Does egg noodles or spirulina contain more calories in 100 grams?
Both egg noodles and spirulina are high in calories. Spirulina has 110% more calories than egg noodle - egg noodle has 138 calories in 100g and spirulina has 290 calories.

Is egg noodles or spirulina better for protein?
Spirulina is a fantastic source of protein and it has 11 times more protein than egg noodle - egg noodle has 4.5g of protein per 100 grams and spirulina has 57.5g of protein.

Does egg noodles or spirulina have more carbohydrates?
By weight, egg noodles and spirulina contain similar amounts of carbs - egg noodle has 25.2g of carbs for 100g and spirulina has 23.9g of carbohydrates.

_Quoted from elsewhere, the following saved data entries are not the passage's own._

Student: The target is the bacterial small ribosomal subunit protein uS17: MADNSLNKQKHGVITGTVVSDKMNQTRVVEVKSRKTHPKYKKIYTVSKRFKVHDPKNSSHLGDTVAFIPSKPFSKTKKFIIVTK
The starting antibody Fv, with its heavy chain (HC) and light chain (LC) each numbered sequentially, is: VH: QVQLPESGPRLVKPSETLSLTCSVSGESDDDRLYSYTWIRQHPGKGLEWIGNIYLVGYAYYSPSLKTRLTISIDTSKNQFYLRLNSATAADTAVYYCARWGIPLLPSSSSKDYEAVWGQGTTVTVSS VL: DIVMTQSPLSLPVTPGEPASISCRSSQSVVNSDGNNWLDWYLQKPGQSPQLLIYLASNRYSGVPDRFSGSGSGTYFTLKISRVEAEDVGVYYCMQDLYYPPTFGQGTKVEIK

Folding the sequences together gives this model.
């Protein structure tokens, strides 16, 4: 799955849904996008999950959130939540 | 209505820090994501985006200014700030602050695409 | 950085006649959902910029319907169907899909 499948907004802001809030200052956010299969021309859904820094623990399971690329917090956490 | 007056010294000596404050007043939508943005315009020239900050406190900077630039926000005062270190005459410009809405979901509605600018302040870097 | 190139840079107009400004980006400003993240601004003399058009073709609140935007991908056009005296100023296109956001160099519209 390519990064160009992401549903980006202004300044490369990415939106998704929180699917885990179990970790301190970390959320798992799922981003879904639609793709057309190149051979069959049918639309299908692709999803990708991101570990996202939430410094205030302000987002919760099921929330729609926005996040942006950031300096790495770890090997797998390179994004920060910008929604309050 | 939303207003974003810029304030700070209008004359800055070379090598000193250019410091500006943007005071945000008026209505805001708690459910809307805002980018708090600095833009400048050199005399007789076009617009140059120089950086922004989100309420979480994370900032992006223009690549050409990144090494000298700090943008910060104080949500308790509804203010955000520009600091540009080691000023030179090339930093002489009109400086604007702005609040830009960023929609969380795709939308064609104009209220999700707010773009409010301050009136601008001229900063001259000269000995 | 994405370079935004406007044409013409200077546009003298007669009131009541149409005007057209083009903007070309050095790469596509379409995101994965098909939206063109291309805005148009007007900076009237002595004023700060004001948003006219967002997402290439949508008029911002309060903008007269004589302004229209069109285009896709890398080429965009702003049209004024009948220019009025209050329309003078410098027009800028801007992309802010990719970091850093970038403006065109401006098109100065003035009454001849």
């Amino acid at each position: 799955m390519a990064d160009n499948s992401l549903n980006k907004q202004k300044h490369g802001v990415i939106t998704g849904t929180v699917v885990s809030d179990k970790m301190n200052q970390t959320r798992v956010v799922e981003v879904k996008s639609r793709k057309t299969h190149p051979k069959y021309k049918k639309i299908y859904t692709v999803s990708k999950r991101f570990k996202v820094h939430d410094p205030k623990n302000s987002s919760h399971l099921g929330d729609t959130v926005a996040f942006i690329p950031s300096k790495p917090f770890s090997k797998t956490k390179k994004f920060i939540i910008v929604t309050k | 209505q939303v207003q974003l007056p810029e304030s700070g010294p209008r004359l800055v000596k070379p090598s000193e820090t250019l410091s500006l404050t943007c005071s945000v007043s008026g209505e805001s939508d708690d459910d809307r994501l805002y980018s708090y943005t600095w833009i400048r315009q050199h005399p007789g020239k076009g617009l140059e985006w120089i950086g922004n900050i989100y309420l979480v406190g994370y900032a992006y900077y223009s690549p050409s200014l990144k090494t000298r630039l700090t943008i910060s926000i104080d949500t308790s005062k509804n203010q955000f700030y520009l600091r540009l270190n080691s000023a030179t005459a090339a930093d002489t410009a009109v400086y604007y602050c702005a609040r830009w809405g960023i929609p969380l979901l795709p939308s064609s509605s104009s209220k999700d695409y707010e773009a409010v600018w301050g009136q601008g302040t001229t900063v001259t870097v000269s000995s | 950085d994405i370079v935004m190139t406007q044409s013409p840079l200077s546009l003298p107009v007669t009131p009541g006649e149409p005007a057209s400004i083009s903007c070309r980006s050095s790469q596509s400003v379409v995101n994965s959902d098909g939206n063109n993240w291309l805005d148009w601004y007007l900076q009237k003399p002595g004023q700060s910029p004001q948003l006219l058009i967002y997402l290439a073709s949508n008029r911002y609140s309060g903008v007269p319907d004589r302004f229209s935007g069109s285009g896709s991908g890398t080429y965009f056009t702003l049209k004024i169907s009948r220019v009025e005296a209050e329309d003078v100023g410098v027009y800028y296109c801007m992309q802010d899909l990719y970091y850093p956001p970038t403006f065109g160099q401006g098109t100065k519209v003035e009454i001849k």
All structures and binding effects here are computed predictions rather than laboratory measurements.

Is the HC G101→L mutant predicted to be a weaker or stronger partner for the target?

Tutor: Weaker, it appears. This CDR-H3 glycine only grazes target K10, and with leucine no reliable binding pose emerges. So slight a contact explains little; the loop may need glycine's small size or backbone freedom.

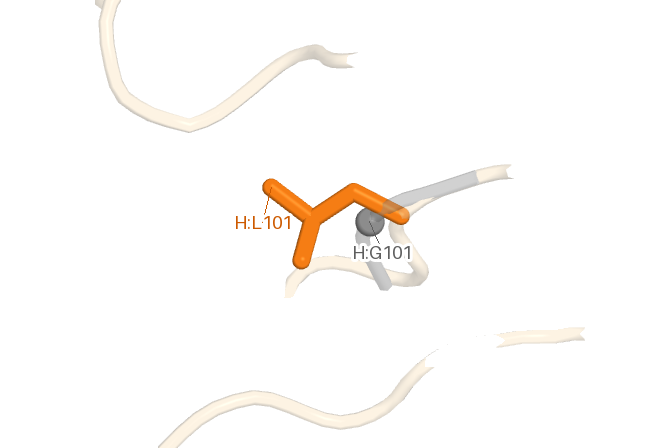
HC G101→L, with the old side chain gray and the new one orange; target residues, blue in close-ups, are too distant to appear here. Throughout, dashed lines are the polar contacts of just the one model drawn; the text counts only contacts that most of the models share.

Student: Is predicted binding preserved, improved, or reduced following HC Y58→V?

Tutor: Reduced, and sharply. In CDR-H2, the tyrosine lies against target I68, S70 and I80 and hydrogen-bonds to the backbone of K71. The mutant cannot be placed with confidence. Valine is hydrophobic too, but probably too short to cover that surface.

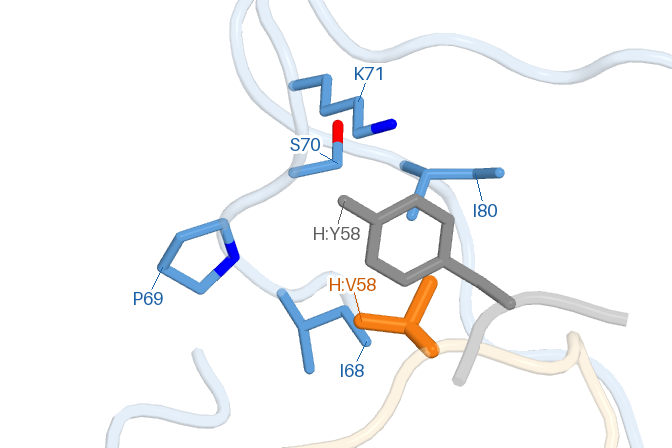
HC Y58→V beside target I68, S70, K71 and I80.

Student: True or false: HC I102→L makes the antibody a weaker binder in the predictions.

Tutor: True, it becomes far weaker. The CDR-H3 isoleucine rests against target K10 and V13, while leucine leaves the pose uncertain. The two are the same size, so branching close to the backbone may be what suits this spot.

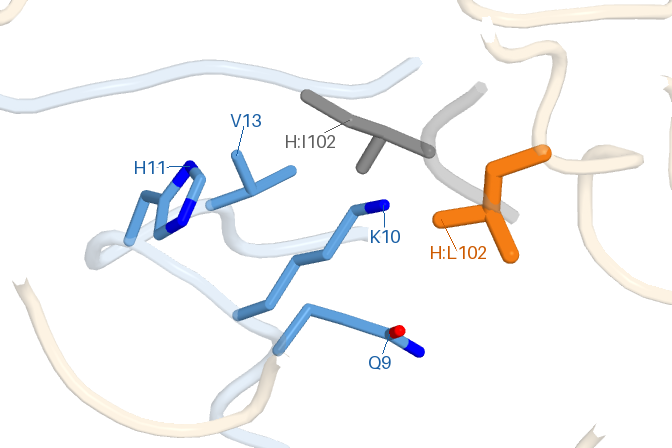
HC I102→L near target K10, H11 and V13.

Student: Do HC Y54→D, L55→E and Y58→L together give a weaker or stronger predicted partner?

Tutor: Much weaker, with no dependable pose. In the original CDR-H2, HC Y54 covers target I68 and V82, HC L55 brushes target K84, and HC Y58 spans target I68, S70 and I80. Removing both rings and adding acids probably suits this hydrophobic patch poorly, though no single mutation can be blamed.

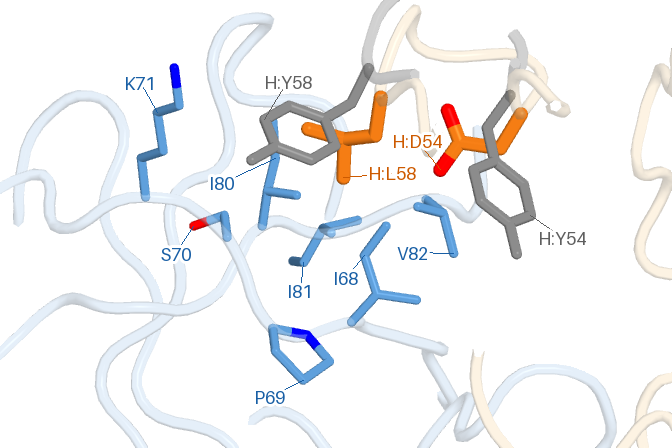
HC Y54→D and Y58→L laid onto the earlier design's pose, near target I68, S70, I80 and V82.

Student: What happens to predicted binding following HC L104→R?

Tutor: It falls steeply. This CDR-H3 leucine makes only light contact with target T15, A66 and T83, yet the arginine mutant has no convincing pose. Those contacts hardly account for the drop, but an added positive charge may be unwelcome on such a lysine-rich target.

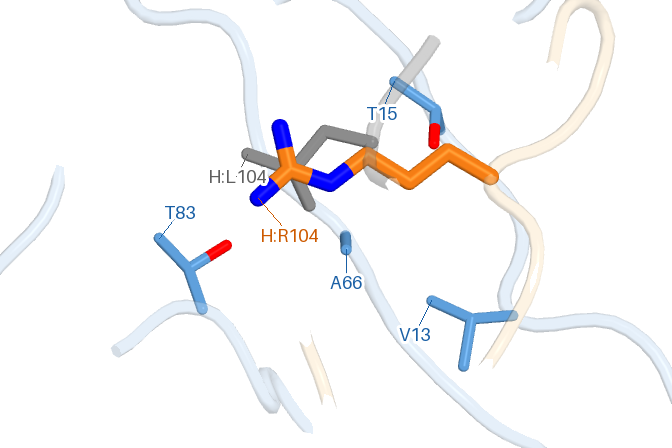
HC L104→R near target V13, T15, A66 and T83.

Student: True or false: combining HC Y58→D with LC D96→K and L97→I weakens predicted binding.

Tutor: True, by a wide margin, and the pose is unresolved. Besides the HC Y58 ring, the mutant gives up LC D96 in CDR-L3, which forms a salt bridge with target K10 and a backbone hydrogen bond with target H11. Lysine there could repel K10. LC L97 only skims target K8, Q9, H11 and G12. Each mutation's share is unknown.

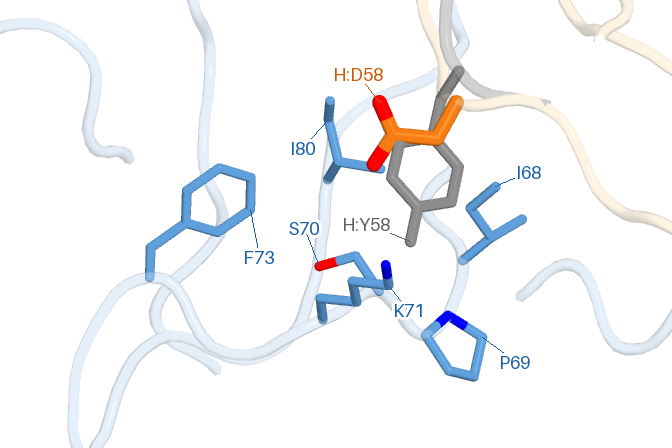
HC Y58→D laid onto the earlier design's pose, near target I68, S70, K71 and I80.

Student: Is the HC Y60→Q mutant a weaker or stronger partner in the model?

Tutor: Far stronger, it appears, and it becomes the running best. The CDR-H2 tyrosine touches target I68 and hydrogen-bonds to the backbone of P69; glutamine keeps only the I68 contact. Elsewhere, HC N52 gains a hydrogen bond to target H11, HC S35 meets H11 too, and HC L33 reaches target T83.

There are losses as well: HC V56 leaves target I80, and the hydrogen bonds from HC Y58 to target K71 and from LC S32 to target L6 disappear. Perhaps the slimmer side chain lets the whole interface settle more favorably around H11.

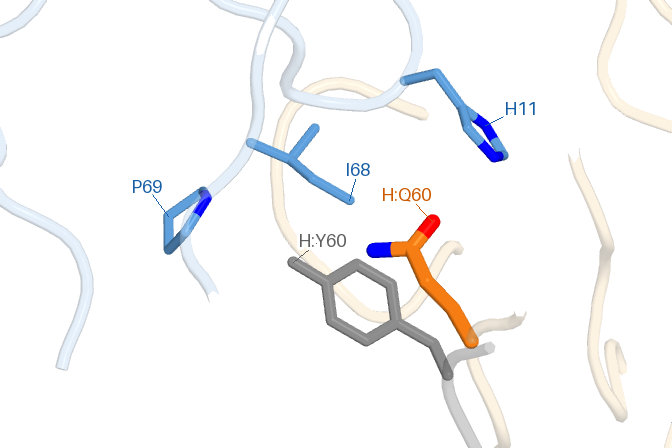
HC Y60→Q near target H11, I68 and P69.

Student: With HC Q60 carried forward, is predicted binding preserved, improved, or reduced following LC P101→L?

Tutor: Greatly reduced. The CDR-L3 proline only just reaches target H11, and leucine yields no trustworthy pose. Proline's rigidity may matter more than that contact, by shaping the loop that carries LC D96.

Does egg noodles or spirulina contain more calcium?
Spirulina is a rich source of calcium and it has 900% more calcium than egg noodle - egg noodle has 12mg of calcium in 100 grams and spirulina has 120mg of calcium.

Does egg noodles or spirulina contain more iron?
Spirulina is an abundant source of iron and it has 18 times more iron than egg noodle - egg noodle has 1.5mg of iron in 100 grams and spirulina has 28.5mg of iron.

Does egg noodles or spirulina contain more potassium?
Spirulina is a rich source of potassium and it has 34 times more potassium than egg noodle - egg noodle has 38mg of potassium in 100 grams and spirulina has 1363mg of potassium.